The visit of the Iranian president to Baghdad cannot be underestimated. It represents not only a current foreign policy and economic policy victory for both sides, but, far more important, it potentially defeats the geopolitical strategy targetting both countries, over the last three decades. It should be recalled that, immeidately following the 1979 Islamic Revolution in Iran, the U.S. together with Britain, Germany, France et al, moved to support Saddam Hussein's invasion of Iran, which opened the eight-year genocidal war. Genocidal, because, in the eyes of the Kissingerian thinktankers who issued the blueprints for the adventure, that war was intended to be a population war: each side was to detsroy the other, much in the same fashion as the British in World War II initially hoped that Nazi Germany and the Soviet Union would wipe each other out. Following the 1980-1988 war, the same geopolitical thinktankers hatched the idea of what was to become Desert Storm, to bring Iraq to its knees. The decade of the 1990s ushered in the new, soft policy known as "dual containment," whereby both regional powers, Iran and Iraq, would be held at bay through political and economic measures. Then came Bush's genocidal new war against Iraq, coupled with the deadly sanctions regime and permanent threats against Iran.

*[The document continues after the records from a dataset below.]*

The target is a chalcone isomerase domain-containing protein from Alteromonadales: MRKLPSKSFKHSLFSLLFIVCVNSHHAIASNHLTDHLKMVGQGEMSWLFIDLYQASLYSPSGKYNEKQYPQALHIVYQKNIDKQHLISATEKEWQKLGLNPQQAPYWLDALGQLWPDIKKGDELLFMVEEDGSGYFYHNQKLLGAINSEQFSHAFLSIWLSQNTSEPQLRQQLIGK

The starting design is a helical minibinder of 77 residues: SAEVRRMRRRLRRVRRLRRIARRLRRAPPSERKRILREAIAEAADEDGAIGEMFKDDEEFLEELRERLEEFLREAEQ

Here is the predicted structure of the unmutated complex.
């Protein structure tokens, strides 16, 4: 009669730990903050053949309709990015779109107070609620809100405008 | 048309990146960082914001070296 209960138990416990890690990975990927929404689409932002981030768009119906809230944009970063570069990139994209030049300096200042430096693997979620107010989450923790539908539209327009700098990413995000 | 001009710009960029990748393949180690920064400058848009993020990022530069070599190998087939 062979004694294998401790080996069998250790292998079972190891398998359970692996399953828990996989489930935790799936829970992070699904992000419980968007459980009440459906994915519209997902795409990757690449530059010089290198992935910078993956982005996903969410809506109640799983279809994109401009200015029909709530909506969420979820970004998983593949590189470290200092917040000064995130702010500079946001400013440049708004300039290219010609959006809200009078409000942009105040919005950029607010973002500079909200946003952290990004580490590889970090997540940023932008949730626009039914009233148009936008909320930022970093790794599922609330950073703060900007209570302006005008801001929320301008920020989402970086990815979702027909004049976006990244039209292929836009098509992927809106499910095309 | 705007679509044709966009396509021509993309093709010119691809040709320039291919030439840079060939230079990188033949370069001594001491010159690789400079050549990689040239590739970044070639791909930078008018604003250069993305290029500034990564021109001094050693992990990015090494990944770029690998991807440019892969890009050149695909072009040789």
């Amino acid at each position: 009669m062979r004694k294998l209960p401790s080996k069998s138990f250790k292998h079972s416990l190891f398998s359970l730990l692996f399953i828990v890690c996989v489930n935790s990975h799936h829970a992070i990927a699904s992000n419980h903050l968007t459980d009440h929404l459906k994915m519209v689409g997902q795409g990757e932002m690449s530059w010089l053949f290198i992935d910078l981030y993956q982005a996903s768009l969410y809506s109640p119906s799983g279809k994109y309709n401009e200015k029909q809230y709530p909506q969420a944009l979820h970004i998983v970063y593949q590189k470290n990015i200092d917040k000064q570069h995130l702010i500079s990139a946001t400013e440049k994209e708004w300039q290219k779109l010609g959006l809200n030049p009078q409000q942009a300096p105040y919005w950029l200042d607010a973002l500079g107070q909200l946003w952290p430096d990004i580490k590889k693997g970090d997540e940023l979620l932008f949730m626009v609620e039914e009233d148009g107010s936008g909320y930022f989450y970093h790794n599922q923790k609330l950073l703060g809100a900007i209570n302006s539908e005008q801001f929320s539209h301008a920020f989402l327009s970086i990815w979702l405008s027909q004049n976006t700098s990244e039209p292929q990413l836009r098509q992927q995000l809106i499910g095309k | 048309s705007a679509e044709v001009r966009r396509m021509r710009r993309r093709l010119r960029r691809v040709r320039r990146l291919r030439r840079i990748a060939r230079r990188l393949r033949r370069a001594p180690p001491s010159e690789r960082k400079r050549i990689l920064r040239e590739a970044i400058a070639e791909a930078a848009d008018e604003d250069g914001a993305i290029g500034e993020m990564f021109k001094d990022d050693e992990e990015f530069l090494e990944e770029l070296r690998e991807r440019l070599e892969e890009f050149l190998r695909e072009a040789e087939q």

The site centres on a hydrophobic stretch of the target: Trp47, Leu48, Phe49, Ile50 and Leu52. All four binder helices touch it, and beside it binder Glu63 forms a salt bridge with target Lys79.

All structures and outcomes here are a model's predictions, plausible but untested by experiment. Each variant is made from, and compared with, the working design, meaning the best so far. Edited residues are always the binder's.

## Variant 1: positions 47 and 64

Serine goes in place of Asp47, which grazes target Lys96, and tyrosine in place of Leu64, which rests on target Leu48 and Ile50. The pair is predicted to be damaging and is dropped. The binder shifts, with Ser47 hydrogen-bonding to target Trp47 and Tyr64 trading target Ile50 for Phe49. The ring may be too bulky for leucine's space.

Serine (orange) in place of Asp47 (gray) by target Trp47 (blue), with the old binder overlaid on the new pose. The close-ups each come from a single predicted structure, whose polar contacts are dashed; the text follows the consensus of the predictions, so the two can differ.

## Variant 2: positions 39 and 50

Whether through war or containment, the consistent policy approach of the geopolitical faction in the U.K. and U.S., has been to play Iran and Iraq against each other, in order to ensure that no cooperation between the two could come into being. That has now been shattered, with Ahmadinejad's historic visit to Baghdad. Now, Iran will be functioning as a helpful neighbor, contributing to rebuild war-torn Iraq. In a joint press conference March 2 with Iraqi Prime Minister Nouri al-Maliki, Ahmadinejad said his country would rebuild Iraq: "We are willing to make major contributions to the development of Iraq's railway system, electricity generation, road construction, tourism industry and oil pipelines." Regardless of how many millions of dollars the various MoU may be worth, they are worth their weight in gold, if seen politically. Not only did they sign the cited MoU, but they pledged political cooperation as well. Ahmadinejad was on the mark when he identified the importance of Iraq for the region: "A united Iraq, a sovereign Iraq and an advanced Iraq is to the benefit of all regional nations and the people of Iran." Prime Minister al-Maliki reciprocated, saying "There was a high level of trust and I frankly say that the recent Iranian position towards Iraq is extremely helpful." He also indicated that his government would take appropriate action to expel anti-Iran terrorists in the Mujahedeen e-Khalq and the Party of Free Life of Kurdistan.
If Iran and Iraq are allowed to fulfill the promise of this historic visit, it can only augur well for the entire region. It is to be hoped that the contenders for the presidency in the United States, will welcome the historic Iran-Iraq rapprochement as a harbinger of peaceful developments in the entire region.